▸ EXERCISE INSTRUCTIONS
Beginning with the first line, copy out each line of the material until the line containing "This is the" has been copied as well.

▸ INFORMATION
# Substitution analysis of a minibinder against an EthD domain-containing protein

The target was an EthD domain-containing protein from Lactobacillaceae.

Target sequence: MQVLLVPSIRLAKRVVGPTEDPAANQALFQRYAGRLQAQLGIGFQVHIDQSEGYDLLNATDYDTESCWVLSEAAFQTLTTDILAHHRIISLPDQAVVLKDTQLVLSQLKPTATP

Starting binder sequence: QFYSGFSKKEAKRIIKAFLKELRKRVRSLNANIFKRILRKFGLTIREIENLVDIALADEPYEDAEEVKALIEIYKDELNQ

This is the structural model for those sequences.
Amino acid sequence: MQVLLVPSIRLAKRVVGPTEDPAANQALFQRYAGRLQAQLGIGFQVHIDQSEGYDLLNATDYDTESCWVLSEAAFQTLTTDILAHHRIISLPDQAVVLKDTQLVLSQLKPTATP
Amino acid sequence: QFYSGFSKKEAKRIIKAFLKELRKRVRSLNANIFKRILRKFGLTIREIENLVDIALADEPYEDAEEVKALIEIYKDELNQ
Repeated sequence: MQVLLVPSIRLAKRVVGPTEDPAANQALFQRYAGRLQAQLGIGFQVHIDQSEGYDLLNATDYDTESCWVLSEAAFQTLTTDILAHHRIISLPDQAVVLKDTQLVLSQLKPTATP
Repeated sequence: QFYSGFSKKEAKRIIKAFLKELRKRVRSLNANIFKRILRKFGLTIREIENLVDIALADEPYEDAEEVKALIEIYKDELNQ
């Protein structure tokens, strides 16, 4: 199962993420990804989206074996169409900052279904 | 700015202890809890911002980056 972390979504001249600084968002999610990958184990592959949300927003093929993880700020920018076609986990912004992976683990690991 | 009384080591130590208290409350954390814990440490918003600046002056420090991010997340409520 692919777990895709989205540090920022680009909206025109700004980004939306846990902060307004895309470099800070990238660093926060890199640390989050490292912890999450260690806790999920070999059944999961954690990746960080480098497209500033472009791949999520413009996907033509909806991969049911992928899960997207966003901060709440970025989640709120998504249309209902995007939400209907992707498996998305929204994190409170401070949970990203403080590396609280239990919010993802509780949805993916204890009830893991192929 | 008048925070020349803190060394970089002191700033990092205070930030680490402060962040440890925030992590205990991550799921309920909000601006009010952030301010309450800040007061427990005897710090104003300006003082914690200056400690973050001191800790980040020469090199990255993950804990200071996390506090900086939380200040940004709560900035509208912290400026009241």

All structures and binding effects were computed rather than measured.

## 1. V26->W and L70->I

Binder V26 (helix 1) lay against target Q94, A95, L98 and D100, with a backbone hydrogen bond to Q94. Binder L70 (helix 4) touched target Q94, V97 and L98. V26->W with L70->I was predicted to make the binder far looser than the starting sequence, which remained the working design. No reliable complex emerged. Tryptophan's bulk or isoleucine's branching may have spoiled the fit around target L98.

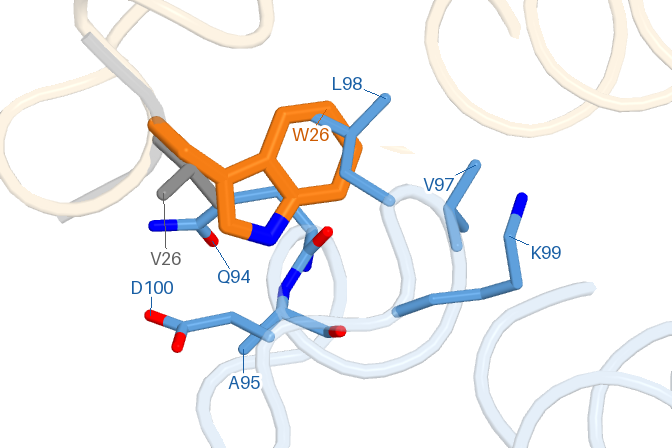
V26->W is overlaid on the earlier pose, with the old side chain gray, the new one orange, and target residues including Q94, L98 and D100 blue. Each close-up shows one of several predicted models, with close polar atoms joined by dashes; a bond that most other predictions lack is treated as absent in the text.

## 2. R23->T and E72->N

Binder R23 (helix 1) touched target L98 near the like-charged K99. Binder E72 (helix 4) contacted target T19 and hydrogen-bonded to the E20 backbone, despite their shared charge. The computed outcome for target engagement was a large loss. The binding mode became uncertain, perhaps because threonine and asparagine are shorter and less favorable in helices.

▸ TASK RESPONSE
# Substitution analysis of a minibinder against an EthD domain-containing protein

The target was an EthD domain-containing protein from Lactobacillaceae.

Target sequence: MQVLLVPSIRLAKRVVGPTEDPAANQALFQRYAGRLQAQLGIGFQVHIDQSEGYDLLNATDYDTESCWVLSEAAFQTLTTDILAHHRIISLPDQAVVLKDTQLVLSQLKPTATP

Starting binder sequence: QFYSGFSKKEAKRIIKAFLKELRKRVRSLNANIFKRILRKFGLTIREIENLVDIALADEPYEDAEEVKALIEIYKDELNQ

This is the structural model for those sequences.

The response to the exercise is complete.